Your copy of the entries must be exact, and it must not include the pictures.

═════ Data shown ═════

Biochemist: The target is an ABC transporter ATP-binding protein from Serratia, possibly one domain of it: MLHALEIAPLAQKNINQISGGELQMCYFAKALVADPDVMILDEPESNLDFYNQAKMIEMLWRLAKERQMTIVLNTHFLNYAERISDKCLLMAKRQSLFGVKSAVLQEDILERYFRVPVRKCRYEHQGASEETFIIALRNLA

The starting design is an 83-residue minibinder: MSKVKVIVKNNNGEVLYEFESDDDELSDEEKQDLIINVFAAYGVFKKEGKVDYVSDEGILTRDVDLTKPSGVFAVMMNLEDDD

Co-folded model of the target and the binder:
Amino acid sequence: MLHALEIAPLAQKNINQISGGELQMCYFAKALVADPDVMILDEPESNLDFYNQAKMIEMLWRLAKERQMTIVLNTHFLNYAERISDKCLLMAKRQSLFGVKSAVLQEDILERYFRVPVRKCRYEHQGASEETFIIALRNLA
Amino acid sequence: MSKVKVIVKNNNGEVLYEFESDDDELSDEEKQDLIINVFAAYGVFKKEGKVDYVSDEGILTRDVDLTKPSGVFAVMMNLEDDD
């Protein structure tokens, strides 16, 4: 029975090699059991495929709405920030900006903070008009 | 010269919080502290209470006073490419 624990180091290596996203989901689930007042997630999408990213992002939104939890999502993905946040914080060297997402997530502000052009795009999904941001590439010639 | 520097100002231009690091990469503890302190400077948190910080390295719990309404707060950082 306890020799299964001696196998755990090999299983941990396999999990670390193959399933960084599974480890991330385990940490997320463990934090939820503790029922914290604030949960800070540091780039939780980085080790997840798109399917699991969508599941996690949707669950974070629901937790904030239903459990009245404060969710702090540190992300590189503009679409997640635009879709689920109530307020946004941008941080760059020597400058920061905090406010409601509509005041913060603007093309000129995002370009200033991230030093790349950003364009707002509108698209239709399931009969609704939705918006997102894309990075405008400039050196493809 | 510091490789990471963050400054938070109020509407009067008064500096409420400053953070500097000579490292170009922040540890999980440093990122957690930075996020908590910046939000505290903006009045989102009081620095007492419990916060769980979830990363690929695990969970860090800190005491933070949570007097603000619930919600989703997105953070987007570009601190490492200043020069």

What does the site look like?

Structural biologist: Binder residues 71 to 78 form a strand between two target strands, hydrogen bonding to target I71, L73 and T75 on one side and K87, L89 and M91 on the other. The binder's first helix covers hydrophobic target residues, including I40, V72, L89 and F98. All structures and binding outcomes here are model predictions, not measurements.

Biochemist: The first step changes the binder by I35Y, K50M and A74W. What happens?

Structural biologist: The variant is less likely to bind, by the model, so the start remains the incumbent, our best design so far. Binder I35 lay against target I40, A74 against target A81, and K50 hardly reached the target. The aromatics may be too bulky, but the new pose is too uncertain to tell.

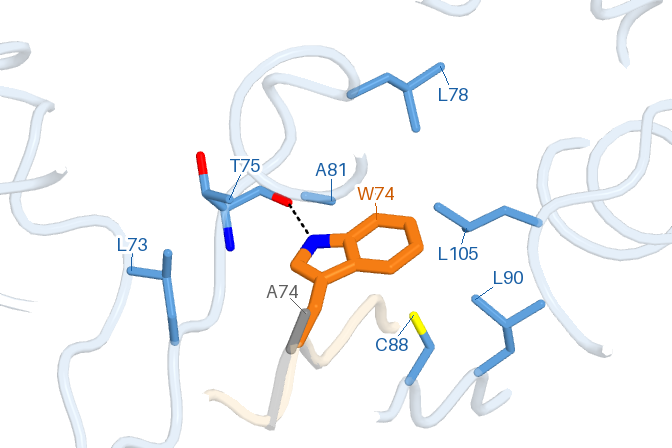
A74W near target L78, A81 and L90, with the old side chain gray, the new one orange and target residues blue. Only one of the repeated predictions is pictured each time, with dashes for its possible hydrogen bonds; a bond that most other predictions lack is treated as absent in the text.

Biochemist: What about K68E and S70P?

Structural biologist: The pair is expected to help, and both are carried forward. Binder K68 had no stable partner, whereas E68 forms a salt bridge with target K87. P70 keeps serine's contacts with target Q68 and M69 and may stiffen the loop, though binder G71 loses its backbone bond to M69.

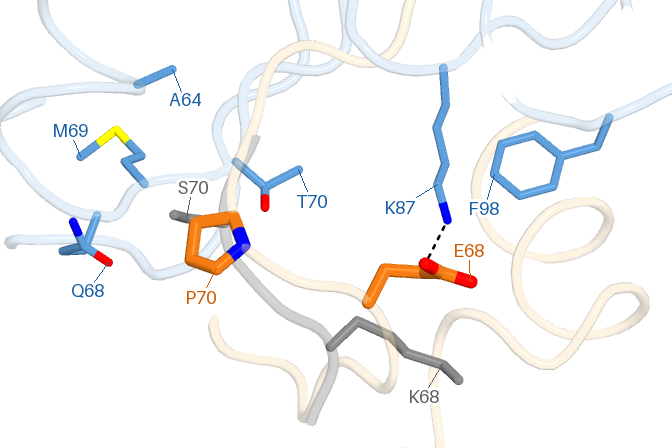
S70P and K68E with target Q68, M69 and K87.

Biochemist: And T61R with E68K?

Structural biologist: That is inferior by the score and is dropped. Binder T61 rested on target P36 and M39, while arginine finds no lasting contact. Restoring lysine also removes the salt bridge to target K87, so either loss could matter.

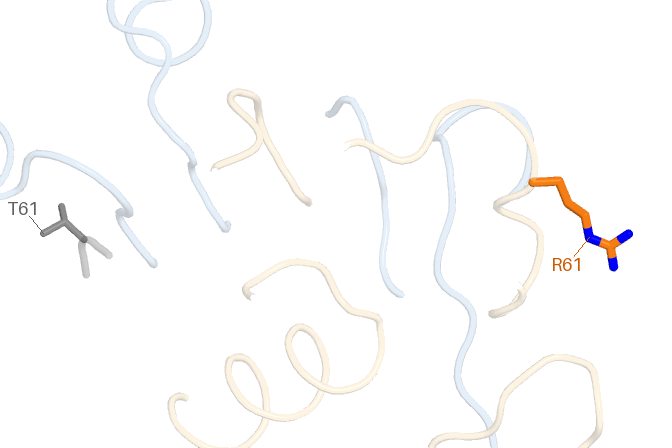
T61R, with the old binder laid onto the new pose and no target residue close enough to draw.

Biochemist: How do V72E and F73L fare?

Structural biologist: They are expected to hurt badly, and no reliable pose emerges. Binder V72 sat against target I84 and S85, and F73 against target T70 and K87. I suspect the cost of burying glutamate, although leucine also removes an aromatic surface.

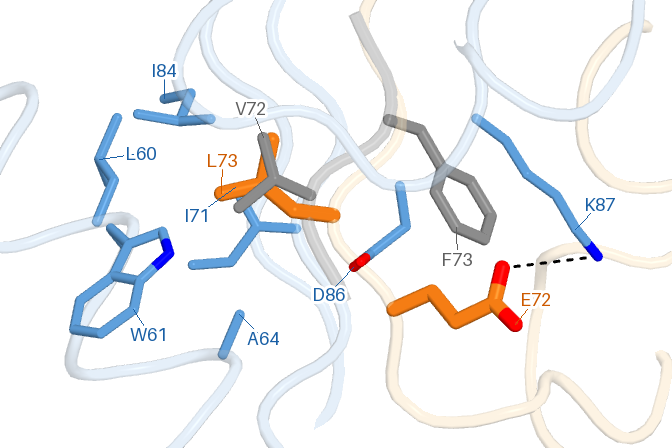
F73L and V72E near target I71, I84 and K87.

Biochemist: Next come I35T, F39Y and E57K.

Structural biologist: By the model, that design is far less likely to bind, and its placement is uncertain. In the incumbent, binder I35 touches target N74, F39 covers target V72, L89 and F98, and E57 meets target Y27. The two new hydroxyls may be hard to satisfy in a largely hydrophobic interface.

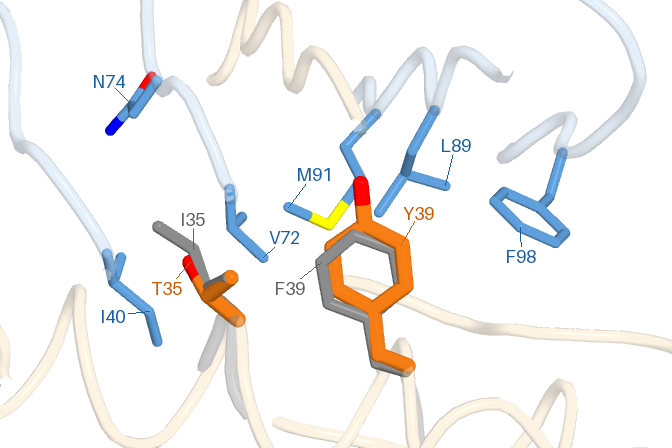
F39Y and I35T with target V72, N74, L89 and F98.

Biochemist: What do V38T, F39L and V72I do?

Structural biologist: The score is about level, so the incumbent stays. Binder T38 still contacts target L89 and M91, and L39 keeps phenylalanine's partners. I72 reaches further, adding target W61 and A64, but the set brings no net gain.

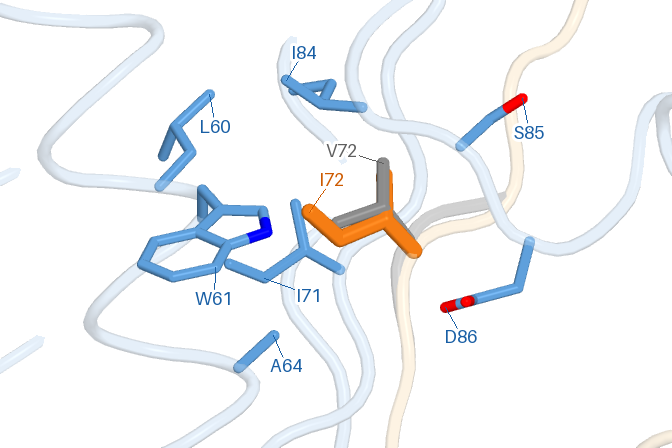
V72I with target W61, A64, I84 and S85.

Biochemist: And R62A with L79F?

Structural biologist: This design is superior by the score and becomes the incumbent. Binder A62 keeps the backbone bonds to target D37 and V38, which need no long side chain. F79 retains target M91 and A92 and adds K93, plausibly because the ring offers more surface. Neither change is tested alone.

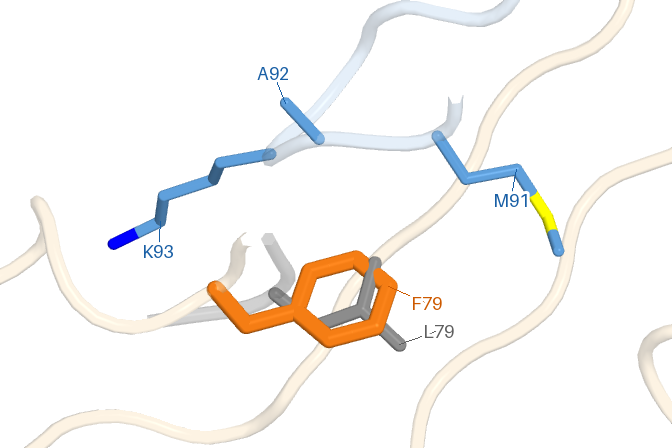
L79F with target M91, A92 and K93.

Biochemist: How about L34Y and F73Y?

═════

§ **Response to the exercise**
Biochemist: The target is an ABC transporter ATP-binding protein from Serratia, possibly one domain of it: MLHALEIAPLAQKNINQISGGELQMCYFAKALVADPDVMILDEPESNLDFYNQAKMIEMLWRLAKERQMTIVLNTHFLNYAERISDKCLLMAKRQSLFGVKSAVLQEDILERYFRVPVRKCRYEHQGASEETFIIALRNLA

The starting design is an 83-residue minibinder: MSKVKVIVKNNNGEVLYEFESDDDELSDEEKQDLIINVFAAYGVFKKEGKVDYVSDEGILTRDVDLTKPSGVFAVMMNLEDDD

Co-folded model of the target and the binder:
Amino acid sequence: MLHALEIAPLAQKNINQISGGELQMCYFAKALVADPDVMILDEPESNLDFYNQAKMIEMLWRLAKERQMTIVLNTHFLNYAERISDKCLLMAKRQSLFGVKSAVLQEDILERYFRVPVRKCRYEHQGASEETFIIALRNLA
Amino acid sequence: MSKVKVIVKNNNGEVLYEFESDDDELSDEEKQDLIINVFAAYGVFKKEGKVDYVSDEGILTRDVDLTKPSGVFAVMMNLEDDD
């Protein structure tokens, strides 16, 4: 029975090699059991495929709405920030900006903070008009 | 010269919080502290209470006073490419 624990180091290596996203989901689930007042997630999408990213992002939104939890999502993905946040914080060297997402997530502000052009795009999904941001590439010639 | 520097100002231009690091990469503890302190400077948190910080390295719990309404707060950082 306890020799299964001696196998755990090999299983941990396999999990670390193959399933960084599974480890991330385990940490997320463990934090939820503790029922914290604030949960800070540091780039939780980085080790997840798109399917699991969508599941996690949707669950974070629901937790904030239903459990009245404060969710702090540190992300590189503009679409997640635009879709689920109530307020946004941008941080760059020597400058920061905090406010409601509509005041913060603007093309000129995002370009200033991230030093790349950003364009707002509108698209239709399931009969609704939705918006997102894309990075405008400039050196493809 | 510091490789990471963050400054938070109020509407009067008064500096409420400053953070500097000579490292170009922040540890999980440093990122957690930075996020908590910046939000505290903006009045989102009081620095007492419990916060769980979830990363690929695990969970860090800190005491933070949570007097603000619930919600989703997105953070987007570009601190490492200043020069």

What does the site look like?

Structural biologist: Binder residues 71 to 78 form a strand between two target strands, hydrogen bonding to target I71, L73 and T75 on one side and K87, L89 and M91 on the other. The binder's first helix covers hydrophobic target residues, including I40, V72, L89 and F98. All structures and binding outcomes here are model predictions, not measurements.

Biochemist: The first step changes the binder by I35Y, K50M and A74W. What happens?

Structural biologist: The variant is less likely to bind, by the model, so the start remains the incumbent, our best design so far. Binder I35 lay against target I40, A74 against target A81, and K50 hardly reached the target. The aromatics may be too bulky, but the new pose is too uncertain to tell.

A74W near target L78, A81 and L90, with the old side chain gray, the new one orange and target residues blue. Only one of the repeated predictions is pictured each time, with dashes for its possible hydrogen bonds; a bond that most other predictions lack is treated as absent in the text.

Biochemist: What about K68E and S70P?

Structural biologist: The pair is expected to help, and both are carried forward. Binder K68 had no stable partner, whereas E68 forms a salt bridge with target K87. P70 keeps serine's contacts with target Q68 and M69 and may stiffen the loop, though binder G71 loses its backbone bond to M69.

S70P and K68E with target Q68, M69 and K87.

Biochemist: And T61R with E68K?

Structural biologist: That is inferior by the score and is dropped. Binder T61 rested on target P36 and M39, while arginine finds no lasting contact. Restoring lysine also removes the salt bridge to target K87, so either loss could matter.

T61R, with the old binder laid onto the new pose and no target residue close enough to draw.

Biochemist: How do V72E and F73L fare?

Structural biologist: They are expected to hurt badly, and no reliable pose emerges. Binder V72 sat against target I84 and S85, and F73 against target T70 and K87. I suspect the cost of burying glutamate, although leucine also removes an aromatic surface.

F73L and V72E near target I71, I84 and K87.

Biochemist: Next come I35T, F39Y and E57K.

Structural biologist: By the model, that design is far less likely to bind, and its placement is uncertain. In the incumbent, binder I35 touches target N74, F39 covers target V72, L89 and F98, and E57 meets target Y27. The two new hydroxyls may be hard to satisfy in a largely hydrophobic interface.

F39Y and I35T with target V72, N74, L89 and F98.

Biochemist: What do V38T, F39L and V72I do?

Structural biologist: The score is about level, so the incumbent stays. Binder T38 still contacts target L89 and M91, and L39 keeps phenylalanine's partners. I72 reaches further, adding target W61 and A64, but the set brings no net gain.

V72I with target W61, A64, I84 and S85.

Biochemist: And R62A with L79F?

Structural biologist: This design is superior by the score and becomes the incumbent. Binder A62 keeps the backbone bonds to target D37 and V38, which need no long side chain. F79 retains target M91 and A92 and adds K93, plausibly because the ring offers more surface. Neither change is tested alone.

L79F with target M91, A92 and K93.

Biochemist: How about L34Y and F73Y?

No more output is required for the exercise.